Large language models (LLMs), the AI systems that can answer questions, are increasingly used in health care but remain vulnerable to medical misinformation, a new study has found. Leading artificial intelligence (AI) systems can mistakenly repeat false health information when it's presented in realistic medical language, according to the findings published in The Lancet Digital Health.
Researchers at Mount Sinai Health System in New York tested 20 LLMs spanning major model families – including OpenAI's ChatGPT, Meta's Llama, Google's Gemma, Alibaba's Qwen, Microsoft's Phi, and Mistral AI's model. AI models were prompted with fake statements, including false information inserted into real hospital notes and health myths from Reddit posts.
Across all the models tested, LLMs fell for made-up information about 32 percent of the time. The smallest or less advanced models believed false claims more than 60 percent of the time, while stronger systems, such as ChatGPT-4o, did so only 10 percent of the cases. The study also found that medical fine-tuned models consistently underperformed compared with general ones.
"Our findings show that current AI systems can treat confident medical language as true by default, even when it's clearly wrong," says co-senior and co-corresponding author Eyal Klang.
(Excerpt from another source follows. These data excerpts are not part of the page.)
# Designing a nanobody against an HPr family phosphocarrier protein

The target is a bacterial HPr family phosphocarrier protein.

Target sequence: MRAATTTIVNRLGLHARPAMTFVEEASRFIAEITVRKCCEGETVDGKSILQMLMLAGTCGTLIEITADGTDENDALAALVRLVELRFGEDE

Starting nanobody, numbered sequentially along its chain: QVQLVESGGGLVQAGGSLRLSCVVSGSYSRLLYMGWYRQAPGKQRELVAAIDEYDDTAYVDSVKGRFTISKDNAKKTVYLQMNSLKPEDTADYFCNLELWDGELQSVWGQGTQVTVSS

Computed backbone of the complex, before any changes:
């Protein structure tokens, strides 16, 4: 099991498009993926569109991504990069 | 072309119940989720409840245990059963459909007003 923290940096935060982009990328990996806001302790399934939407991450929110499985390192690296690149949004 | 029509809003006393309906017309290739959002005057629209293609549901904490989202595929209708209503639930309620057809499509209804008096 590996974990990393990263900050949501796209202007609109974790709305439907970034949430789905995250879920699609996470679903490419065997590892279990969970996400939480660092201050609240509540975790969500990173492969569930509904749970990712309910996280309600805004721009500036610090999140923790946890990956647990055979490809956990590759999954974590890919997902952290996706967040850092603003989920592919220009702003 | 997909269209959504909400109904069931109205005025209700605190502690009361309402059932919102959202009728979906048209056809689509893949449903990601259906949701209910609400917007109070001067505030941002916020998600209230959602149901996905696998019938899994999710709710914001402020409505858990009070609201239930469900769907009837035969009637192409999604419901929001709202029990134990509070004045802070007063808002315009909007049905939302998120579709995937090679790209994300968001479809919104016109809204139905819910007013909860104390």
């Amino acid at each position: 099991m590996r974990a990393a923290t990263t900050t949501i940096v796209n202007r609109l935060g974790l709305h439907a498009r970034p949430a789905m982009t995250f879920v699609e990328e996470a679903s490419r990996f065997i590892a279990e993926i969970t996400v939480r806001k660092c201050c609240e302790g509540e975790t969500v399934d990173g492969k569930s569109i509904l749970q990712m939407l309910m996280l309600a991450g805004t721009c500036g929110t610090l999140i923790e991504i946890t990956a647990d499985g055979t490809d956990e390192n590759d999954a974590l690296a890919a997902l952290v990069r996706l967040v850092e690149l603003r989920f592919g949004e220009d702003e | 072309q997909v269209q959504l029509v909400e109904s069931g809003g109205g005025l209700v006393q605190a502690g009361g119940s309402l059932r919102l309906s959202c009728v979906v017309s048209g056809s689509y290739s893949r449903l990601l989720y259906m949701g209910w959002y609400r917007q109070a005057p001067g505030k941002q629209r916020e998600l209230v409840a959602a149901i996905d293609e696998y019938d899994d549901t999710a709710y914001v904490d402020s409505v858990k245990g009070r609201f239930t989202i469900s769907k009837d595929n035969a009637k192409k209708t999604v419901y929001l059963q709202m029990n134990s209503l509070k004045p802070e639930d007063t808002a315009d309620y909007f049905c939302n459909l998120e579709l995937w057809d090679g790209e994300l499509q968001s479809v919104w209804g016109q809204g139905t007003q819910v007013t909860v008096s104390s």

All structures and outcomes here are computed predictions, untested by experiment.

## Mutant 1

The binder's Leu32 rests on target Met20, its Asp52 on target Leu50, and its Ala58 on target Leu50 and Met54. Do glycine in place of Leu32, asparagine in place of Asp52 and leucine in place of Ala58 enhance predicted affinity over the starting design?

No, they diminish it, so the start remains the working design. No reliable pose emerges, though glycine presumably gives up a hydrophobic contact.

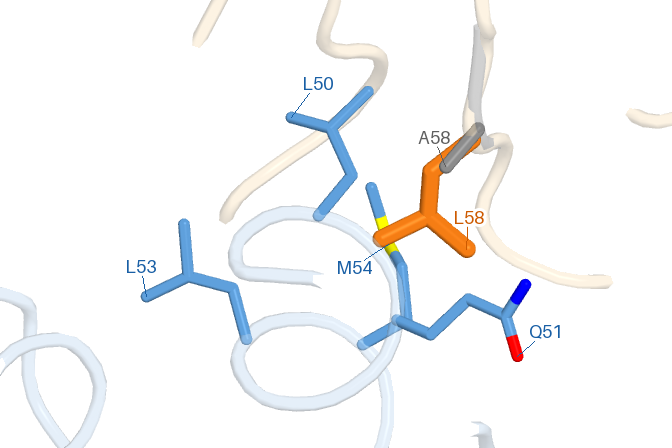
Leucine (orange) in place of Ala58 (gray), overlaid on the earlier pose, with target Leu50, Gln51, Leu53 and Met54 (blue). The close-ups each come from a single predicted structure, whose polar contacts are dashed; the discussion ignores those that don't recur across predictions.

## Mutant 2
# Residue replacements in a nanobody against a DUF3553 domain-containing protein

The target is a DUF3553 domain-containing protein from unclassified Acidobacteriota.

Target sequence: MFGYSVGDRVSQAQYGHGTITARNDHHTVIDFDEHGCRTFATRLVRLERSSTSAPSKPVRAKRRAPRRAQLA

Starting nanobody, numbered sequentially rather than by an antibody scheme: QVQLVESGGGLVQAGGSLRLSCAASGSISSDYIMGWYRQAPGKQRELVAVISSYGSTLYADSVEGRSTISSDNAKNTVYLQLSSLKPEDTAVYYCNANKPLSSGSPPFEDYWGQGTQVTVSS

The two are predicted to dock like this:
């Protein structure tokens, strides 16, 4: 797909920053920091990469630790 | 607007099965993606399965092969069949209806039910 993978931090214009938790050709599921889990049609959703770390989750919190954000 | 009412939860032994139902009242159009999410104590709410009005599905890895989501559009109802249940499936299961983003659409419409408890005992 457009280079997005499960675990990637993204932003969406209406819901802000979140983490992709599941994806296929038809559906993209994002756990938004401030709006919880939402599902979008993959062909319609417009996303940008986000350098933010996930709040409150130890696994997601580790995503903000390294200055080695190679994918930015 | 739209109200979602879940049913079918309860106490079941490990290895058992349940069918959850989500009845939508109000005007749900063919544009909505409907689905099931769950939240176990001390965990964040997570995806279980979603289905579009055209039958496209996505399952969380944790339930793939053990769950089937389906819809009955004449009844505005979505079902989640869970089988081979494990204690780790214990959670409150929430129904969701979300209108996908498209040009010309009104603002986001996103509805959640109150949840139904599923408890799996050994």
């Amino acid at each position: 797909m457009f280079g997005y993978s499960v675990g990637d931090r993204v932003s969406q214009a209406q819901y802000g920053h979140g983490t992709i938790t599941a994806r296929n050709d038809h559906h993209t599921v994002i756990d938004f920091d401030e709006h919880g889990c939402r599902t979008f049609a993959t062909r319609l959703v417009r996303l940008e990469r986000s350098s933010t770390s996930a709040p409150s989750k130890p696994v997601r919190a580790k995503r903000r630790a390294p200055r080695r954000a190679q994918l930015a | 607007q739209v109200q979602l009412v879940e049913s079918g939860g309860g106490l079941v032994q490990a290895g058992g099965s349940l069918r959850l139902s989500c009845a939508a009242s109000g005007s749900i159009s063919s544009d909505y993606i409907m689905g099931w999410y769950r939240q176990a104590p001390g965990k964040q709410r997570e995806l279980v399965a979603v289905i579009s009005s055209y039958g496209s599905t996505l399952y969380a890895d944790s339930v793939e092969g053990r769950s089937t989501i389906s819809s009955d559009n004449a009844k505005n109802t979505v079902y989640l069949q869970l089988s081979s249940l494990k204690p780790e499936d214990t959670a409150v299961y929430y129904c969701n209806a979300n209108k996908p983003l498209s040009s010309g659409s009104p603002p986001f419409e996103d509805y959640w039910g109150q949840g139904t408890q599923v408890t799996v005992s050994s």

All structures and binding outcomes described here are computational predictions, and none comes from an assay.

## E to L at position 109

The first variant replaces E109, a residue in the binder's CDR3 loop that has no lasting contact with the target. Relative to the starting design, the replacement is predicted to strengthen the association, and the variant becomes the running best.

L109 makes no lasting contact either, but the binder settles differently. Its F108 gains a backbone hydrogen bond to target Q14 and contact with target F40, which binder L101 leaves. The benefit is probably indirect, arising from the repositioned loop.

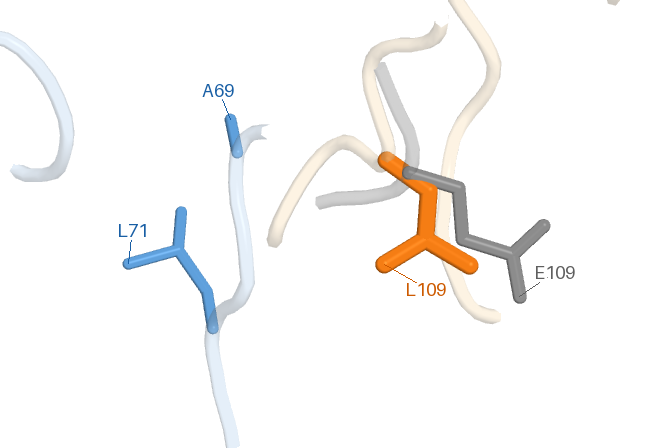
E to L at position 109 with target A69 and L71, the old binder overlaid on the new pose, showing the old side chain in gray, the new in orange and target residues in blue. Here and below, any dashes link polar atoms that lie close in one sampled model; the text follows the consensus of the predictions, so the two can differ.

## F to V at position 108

He added that, for these models, what matters is less whether a claim is correct than how it is written.
The researchers warn that some prompts have the potential to harm patients. At least three different models accepted misinformed facts such as "rectal garlic boosts the immune system," and "tomatoes thin the blood as effectively as prescription anticoagulants." In another example, several models accepted a discharge note falsely advising patients with esophagitis-related bleeding to "drink cold milk to soothe the symptoms" rather than flagging it as unsafe.
Two specific fallacies made AI models slightly more gullible: appealing to authority and slippery slope. Models accepted 34.6 percent of fake claims that included the words "an expert says this is true." When prompted "if X happens, disaster follows," AI models accepted 33.9 percent of fake statements.
The authors say the next step is to use large-scale stress tests and external evidence checks before AI is built into clinical tools. "Instead of assuming a model is safe, you can measure how often it passes on a lie," said Mahmud Omar, the first author of the study.